EXERCISE DIRECTIONS: Where the records below show the word "while" in a line, please copy that line.

Stored items from a collection:
+---+

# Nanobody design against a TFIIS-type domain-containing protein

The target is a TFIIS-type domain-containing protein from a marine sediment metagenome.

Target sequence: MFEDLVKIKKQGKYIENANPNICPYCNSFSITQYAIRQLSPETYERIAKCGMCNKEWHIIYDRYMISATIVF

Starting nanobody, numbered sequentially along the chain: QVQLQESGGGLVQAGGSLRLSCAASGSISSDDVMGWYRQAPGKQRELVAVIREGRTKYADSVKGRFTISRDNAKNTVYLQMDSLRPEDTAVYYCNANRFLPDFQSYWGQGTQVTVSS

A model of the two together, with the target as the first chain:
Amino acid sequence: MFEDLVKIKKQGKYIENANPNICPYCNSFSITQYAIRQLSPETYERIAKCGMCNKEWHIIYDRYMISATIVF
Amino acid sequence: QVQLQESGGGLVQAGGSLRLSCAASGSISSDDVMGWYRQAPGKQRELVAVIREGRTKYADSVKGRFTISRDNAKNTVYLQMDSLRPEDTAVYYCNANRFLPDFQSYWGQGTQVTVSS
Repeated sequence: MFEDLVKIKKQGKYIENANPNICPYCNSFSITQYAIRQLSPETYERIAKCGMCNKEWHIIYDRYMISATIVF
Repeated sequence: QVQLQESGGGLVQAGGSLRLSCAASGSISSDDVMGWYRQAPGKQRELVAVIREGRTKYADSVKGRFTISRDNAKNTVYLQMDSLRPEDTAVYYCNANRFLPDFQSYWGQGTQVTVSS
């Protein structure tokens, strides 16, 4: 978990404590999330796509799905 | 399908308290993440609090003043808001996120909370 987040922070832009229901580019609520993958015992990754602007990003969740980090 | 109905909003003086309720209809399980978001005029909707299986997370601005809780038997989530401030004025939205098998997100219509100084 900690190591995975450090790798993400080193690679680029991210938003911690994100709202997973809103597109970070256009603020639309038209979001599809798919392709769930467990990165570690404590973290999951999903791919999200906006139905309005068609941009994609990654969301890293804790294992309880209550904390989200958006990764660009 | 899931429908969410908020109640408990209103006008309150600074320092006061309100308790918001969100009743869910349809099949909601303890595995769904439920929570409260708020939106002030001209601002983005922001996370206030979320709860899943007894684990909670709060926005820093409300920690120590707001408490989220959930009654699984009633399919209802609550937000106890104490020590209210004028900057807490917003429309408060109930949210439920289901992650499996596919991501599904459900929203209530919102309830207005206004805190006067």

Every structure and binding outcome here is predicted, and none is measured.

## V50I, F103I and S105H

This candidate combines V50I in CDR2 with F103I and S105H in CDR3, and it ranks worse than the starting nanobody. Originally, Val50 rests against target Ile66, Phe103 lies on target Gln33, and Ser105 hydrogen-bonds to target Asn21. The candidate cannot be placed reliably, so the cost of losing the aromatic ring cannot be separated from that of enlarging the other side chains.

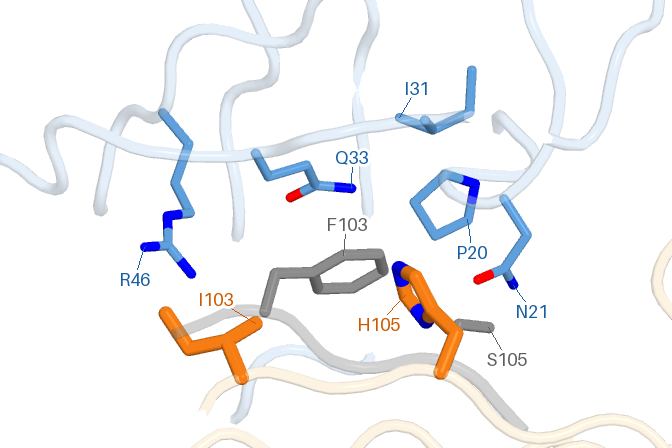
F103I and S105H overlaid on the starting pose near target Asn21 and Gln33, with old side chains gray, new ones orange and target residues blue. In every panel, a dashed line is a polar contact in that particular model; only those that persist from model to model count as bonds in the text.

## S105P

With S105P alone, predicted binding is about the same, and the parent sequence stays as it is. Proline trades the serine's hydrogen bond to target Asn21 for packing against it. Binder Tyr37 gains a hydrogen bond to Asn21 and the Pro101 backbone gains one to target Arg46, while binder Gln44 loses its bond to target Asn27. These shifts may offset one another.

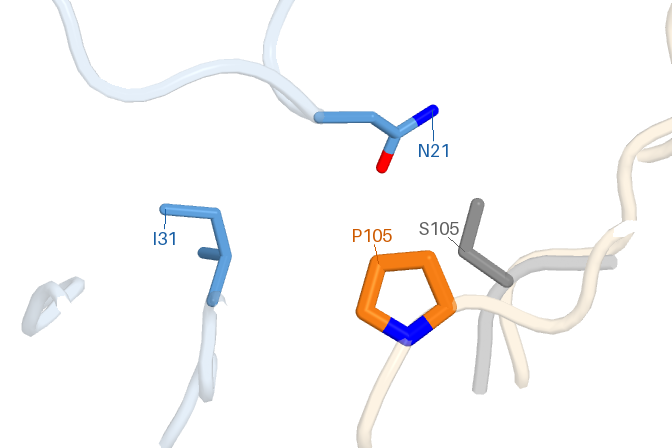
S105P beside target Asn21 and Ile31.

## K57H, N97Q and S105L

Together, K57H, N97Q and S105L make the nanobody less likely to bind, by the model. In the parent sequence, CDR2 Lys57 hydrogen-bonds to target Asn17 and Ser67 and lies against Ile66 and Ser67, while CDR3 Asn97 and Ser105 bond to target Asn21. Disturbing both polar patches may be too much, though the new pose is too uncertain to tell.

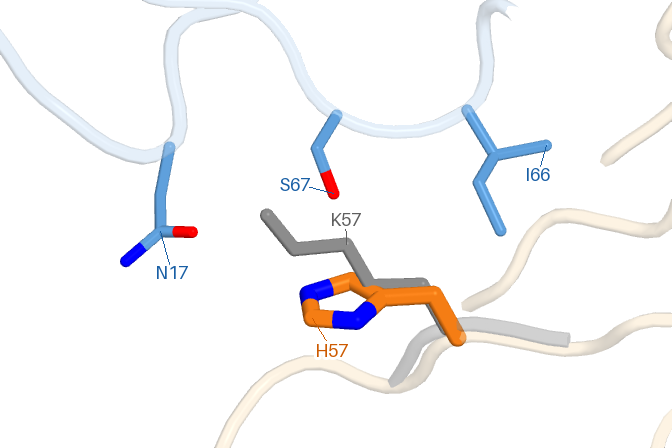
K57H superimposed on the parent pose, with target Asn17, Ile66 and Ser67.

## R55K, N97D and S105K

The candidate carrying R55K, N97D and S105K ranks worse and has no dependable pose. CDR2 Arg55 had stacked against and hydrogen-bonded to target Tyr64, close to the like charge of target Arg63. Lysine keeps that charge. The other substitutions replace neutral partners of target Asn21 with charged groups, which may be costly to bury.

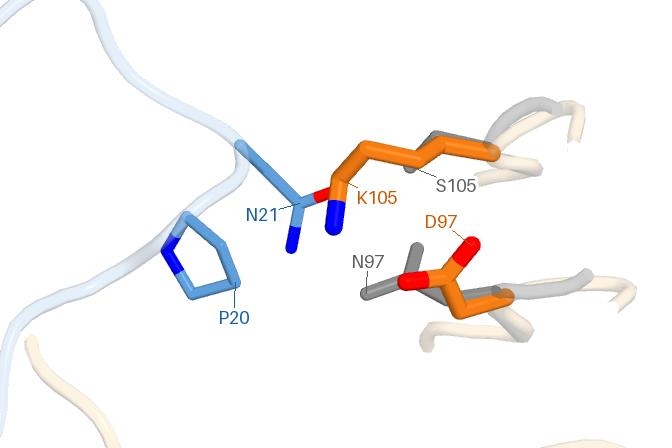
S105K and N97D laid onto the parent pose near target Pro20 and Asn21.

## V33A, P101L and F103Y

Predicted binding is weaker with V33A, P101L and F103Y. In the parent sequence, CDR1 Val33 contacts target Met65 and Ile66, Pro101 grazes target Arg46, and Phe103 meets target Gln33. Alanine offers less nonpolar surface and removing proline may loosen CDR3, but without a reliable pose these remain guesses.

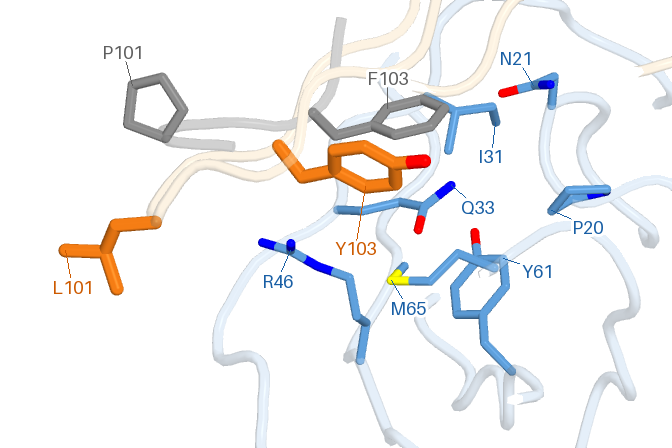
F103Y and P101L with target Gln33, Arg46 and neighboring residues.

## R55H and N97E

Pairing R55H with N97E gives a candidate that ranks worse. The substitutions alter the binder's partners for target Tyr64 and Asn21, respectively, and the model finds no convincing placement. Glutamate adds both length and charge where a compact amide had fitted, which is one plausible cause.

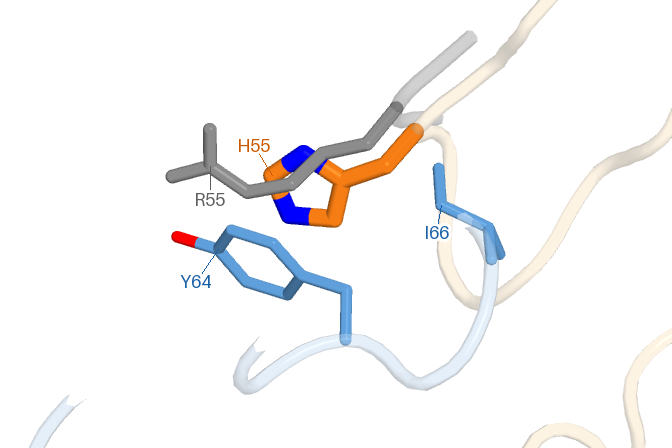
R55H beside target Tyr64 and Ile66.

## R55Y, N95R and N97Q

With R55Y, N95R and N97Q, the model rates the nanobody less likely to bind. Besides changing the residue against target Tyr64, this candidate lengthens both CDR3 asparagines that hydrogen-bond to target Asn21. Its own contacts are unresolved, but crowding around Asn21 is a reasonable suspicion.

+---+

WRITTEN ANSWER:
With S105P alone, predicted binding is about the same, and the parent sequence stays as it is. Proline trades the serine's hydrogen bond to target Asn21 for packing against it. Binder Tyr37 gains a hydrogen bond to Asn21 and the Pro101 backbone gains one to target Arg46, while binder Gln44 loses its bond to target Asn27. These shifts may offset one another.
Together, K57H, N97Q and S105L make the nanobody less likely to bind, by the model. In the parent sequence, CDR2 Lys57 hydrogen-bonds to target Asn17 and Ser67 and lies against Ile66 and Ser67, while CDR3 Asn97 and Ser105 bond to target Asn21. Disturbing both polar patches may be too much, though the new pose is too uncertain to tell.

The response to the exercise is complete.